How to remove easy-day-js dependency effectively
Once identified, you must purge the malicious package. Simply deleting `node_modules` is not enough, as the malicious package is likely defined as a sub-dependency in the compromised Mastra packages. You need to force your package manager to resolve to a safe version or override the resolution entirely.
For npm users, leverage the 'overrides' field in your `package.json`. This forces npm to ignore the request for the malicious package and treat it as empty or swap it for a non-malicious alternative.
"overrides": { "easy-day-js": "$null" }
Securing Next.js dependencies from Mastra attack vectors
If you are running a Next.js stack, the impact of a compromised dependency can be severe, especially if the malicious package executes code during the build process. Securing Next.js dependencies from Mastra attack variants involves auditing your CI/CD pipeline for unauthorized network calls during build times.
In June 2026, security best practices dictate that you should limit network access during your CI build phase. Attackers often use these compromised packages to exfiltrate environment variables like `NEXT_PUBLIC_API_KEY` or other sensitive keys. If your build doesn't need external internet access beyond pulling your registry, block it via your environment config.
Minimize the blast radius: isolate your build environment so that even if a package is compromised, it cannot phone home to the attacker’s C2 server.
Audit npm packages for typosquatting habits
The 'easy-day-js' attack is a classic example of typosquatting. It targets developers who might accidentally pull a slightly incorrectly named package. When you audit npm packages for typosquatting, always check the author name and the registry link.
Use the `npm audit` command regularly, but remember it only flags packages with known CVEs. It won't always catch novel malicious packages like 'easy-day-js' immediately. Manual inspection of your `package.json` for unfamiliar dependencies is still the best defense.

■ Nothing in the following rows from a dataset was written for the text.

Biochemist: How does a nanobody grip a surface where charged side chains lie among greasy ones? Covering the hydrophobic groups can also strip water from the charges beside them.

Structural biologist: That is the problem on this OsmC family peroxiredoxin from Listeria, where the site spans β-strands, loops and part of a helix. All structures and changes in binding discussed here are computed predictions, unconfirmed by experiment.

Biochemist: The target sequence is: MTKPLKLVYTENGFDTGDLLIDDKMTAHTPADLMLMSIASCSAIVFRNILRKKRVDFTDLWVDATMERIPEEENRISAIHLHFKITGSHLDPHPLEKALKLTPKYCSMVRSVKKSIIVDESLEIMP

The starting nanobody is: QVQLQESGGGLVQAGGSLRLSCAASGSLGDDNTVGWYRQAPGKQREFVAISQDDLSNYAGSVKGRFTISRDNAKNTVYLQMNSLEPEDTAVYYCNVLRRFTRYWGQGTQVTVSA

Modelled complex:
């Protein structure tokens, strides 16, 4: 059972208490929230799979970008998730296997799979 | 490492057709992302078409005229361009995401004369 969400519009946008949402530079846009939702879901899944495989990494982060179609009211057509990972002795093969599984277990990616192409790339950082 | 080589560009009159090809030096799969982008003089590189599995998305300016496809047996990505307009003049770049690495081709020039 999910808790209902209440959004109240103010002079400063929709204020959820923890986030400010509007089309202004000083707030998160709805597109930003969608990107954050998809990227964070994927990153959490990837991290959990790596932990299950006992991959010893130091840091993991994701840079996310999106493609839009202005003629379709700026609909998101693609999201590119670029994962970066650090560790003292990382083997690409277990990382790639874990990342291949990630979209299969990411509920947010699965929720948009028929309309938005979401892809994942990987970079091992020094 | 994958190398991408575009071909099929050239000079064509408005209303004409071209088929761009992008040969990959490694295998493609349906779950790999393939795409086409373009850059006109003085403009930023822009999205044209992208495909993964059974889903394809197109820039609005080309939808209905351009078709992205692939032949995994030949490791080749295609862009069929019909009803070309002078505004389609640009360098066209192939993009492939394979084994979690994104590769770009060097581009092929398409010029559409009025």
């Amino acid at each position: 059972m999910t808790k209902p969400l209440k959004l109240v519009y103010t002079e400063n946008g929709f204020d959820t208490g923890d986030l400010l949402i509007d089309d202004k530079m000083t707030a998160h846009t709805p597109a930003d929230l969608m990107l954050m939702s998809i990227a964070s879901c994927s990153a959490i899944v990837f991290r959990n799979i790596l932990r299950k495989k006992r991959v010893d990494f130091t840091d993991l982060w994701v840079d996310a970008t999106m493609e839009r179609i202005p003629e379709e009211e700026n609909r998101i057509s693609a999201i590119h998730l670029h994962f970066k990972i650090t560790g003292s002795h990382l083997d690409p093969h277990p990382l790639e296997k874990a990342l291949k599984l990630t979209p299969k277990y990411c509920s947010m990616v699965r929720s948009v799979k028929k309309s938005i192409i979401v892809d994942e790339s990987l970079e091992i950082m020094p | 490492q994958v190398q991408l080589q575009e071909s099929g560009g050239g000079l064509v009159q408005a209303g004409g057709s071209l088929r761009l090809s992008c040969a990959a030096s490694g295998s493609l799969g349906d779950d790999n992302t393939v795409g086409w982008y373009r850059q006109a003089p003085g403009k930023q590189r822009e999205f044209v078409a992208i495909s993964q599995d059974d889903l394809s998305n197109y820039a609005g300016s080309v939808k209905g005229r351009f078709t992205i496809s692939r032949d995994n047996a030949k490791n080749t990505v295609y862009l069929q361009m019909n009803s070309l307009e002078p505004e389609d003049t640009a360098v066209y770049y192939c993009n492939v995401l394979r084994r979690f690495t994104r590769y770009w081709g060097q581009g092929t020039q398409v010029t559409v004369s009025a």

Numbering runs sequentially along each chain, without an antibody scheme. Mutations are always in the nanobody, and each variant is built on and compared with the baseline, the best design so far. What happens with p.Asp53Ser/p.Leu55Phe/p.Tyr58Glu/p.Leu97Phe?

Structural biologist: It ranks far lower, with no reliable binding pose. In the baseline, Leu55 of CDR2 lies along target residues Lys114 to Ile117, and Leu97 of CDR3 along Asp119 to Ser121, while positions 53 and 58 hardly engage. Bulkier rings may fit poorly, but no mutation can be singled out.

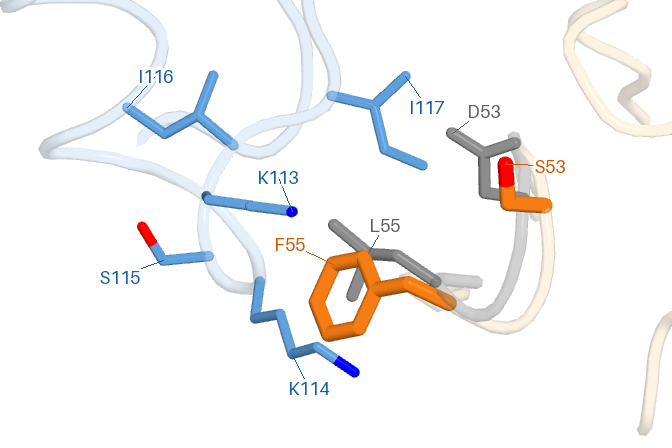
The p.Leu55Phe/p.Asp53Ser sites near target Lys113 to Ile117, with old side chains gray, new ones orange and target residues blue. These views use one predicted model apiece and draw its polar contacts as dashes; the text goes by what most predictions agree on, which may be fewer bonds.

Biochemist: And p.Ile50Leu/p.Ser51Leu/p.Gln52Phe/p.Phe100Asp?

NPM security best practices June 2026
Following the series of incidents in 2026, such as the Miasma worm targeting AI agents and the Vercel security incidents, standard security practices need an upgrade. Start using lockfile integrity checks in every CI run. If your `package-lock.json` changes without a corresponding dependency update, your build should fail automatically.
Consider pinning your dependencies to specific hashes rather than versions. While cumbersome, it is the only way to guarantee that the code you tested locally is exactly what is deployed to production.
Trust but verify: treat every third-party package as a potential security risk in your supply chain.
To summarize, you have learned how to identify the presence of the malicious easy-day-js package, neutralize it using npm overrides, and implement stronger supply chain security for Node.js applications. The Mastra npm supply chain attack serves as a reminder to always audit your dependencies. Stay vigilant and keep your lockfiles clean.